The SEC's proposed changes include a measure called "swing pricing" that firms
including BlackRock Inc. and Federated Hermes Inc. have warned could destroy a
subset of the industry that holds short-term corporate debt and caters to
institutional investors. The measure would require these funds to adopt
policies for adjusting their share prices by a "swing factor" on days when
they have net redemptions. The factor would be determined by transaction costs
and the market impact of selling a slice of the fund's portfolio.
The goal is to protect investors who remain in the fund from dilution by
investors who redeem their shares, Mr. Gensler said.
The SEC's timing caught money-market fund managers off guard, said John Tobin,
investment chief at Dreyfus Cash Investment Strategies, which oversees $350
billion in money funds. Many didn't expect to see the new proposed rules until
next spring, he said.
The swing-pricing proposal is likely to draw universal industry opposition,
said Mr. Tobin, whose business is a unit of Bank of New York Mellon Corp. He
said the rule would create operational challenges and could encourage
institutional investors to head for the exits before a fund executes any
swing-price decision.
"It's definitely a shot across the bow," he said. "This is a watershed
moment."
The SEC also proposed significant restrictions on arrangements, known as
10b5-1 plans, by which corporate officers and directors schedule stock trades
ahead of time to avoid running afoul of insider-trading rules. Among other
changes, the agency would require executives to wait 120 days before buying or
selling their employer's stock after setting up or modifying the plans.
That proposal follows academic research suggesting the arrangements are being
abused as company leaders cash in at historic levels on their companies'
shares.
"The core issue is that these insiders regularly have material information
that the public doesn't have," Mr. Gensler said in a statement. Wednesday's
proposed changes seek to ensure their stock trading is done "in a way that's
fair to the marketplace," he added.
Commissioners also voted 3-2 along party lines to propose increased
disclosures around public companies' stock buybacks, which are also hitting
records this year.
Repurchases support stock prices by reducing the number of shares outstanding
in a company, lifting the firm's earnings per share. Like dividends, they
enable companies to return cash to investors. But critics, including many
Democrats, say buybacks give executives who are partly paid in equity or
options a roundabout way of boosting their own compensation, at the expense of
workers' wages or productive investments.
The SEC's proposal would require stock-buyback disclosures to be more detailed
and more frequent.
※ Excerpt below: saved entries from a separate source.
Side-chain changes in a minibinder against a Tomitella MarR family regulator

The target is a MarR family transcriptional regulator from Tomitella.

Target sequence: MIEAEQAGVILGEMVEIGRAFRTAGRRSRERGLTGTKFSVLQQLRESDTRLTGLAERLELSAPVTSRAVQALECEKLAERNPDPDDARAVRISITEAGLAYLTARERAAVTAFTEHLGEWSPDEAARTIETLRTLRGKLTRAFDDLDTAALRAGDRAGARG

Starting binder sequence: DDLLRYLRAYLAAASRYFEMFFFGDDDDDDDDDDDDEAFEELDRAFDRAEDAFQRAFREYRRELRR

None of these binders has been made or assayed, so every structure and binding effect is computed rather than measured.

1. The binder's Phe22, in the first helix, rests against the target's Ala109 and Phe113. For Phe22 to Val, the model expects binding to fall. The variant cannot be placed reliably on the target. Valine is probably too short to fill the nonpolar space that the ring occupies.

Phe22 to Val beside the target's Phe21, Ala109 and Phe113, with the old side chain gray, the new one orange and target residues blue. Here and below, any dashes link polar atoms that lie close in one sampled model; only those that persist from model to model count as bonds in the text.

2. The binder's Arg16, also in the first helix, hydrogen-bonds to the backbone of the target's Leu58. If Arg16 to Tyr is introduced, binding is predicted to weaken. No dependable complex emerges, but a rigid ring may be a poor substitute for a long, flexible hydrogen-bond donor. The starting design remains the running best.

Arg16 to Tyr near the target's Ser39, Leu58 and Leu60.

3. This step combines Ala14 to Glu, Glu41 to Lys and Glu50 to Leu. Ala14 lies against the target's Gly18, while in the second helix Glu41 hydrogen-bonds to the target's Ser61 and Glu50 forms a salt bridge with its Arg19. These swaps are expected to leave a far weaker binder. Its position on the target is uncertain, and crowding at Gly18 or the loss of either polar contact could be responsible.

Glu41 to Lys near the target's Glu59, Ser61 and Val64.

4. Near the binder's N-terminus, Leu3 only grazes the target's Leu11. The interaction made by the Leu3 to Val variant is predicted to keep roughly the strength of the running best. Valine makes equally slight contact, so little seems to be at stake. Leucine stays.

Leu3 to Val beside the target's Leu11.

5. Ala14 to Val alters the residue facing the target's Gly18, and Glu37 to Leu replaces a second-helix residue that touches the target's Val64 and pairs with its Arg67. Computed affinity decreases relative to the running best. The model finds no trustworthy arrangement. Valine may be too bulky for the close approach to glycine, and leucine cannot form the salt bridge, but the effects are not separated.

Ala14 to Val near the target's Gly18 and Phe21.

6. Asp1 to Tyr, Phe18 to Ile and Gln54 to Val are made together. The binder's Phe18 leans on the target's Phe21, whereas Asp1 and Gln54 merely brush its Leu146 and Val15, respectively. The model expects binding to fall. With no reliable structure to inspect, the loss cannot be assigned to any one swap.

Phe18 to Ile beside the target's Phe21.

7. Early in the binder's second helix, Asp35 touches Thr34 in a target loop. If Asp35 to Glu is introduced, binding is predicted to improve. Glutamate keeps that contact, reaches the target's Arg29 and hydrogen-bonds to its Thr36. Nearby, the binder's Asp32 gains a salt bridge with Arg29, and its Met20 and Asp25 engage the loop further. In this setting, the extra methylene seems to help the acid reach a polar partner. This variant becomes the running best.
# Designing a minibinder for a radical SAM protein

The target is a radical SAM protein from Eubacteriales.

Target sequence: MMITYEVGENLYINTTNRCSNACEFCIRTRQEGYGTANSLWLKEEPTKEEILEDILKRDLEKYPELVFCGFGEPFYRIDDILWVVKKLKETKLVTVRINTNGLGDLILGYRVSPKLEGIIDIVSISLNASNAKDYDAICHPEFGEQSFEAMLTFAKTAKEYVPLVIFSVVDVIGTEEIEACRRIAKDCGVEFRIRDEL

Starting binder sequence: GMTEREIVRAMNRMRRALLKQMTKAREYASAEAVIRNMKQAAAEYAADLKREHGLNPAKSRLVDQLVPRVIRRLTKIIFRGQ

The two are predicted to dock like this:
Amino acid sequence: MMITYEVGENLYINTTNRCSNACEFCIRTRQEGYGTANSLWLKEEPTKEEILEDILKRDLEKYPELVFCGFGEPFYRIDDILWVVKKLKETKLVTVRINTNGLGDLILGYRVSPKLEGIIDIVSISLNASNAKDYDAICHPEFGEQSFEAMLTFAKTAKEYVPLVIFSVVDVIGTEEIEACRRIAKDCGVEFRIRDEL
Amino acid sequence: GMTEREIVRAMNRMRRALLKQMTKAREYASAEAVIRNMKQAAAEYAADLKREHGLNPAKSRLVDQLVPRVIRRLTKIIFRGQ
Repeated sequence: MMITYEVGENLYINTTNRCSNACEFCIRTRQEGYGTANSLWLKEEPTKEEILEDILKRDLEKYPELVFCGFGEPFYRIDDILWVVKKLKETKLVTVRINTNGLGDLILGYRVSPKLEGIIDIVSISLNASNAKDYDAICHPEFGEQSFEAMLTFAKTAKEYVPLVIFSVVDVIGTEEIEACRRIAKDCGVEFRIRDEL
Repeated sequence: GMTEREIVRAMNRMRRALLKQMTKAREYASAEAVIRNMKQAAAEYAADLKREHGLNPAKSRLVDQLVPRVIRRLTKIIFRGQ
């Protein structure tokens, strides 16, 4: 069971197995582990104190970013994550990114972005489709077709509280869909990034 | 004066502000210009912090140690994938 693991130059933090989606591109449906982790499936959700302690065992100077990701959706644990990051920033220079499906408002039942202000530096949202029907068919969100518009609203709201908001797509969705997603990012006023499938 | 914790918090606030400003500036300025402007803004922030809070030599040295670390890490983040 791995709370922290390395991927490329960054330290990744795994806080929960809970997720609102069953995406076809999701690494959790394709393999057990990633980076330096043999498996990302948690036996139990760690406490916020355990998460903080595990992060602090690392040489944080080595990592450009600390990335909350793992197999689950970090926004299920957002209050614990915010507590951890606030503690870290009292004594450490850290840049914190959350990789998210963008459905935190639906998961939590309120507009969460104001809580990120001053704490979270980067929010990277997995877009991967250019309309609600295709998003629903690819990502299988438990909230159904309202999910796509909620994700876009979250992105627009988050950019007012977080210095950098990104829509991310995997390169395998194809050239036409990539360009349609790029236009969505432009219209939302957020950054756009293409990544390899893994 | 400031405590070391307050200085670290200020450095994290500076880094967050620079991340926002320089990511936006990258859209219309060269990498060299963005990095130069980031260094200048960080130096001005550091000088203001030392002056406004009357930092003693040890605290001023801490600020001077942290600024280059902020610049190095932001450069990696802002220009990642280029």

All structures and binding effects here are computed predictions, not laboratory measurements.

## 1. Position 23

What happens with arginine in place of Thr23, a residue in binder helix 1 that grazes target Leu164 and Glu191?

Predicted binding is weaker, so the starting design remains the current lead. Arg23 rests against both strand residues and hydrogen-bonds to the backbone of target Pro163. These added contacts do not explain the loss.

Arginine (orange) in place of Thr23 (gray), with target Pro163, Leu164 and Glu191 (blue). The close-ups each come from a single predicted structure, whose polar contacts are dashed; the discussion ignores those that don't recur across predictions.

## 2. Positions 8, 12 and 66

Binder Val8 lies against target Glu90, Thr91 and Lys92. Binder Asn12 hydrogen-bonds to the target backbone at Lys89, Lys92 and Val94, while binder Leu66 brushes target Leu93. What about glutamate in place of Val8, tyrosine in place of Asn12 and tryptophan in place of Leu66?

Rather than disclosing monthly aggregate share repurchases
once a quarter, companies would have to report buybacks on the next business
day. They would also have to indicate whether any executives bought or sold
shares within 10 business days of a buyback program's announcement.
"Companies may determine to allocate capital towards share repurchases for a
number of different reasons," Democratic SEC Commissioner Allison Lee said.
"But one of those reasons should not be for the opportunistic, short-term
benefit of executives."
The SEC's chief economist, Jessica Wachter, said during the meeting that the
costs of complying with the increased disclosure requirements might discourage
some companies from buying back stock. Ms. Peirce and Mr. Roisman issued
strong dissents against the rule.
"Say 'dividend,' and nobody gets angry, but say 'share buyback,' and the rage
boils over," Ms. Peirce said. "Today's proposal channels some of that rage
against repurchases in a way that only a regulator can: through painfully
granular, unnecessarily frequent disclosure obligations."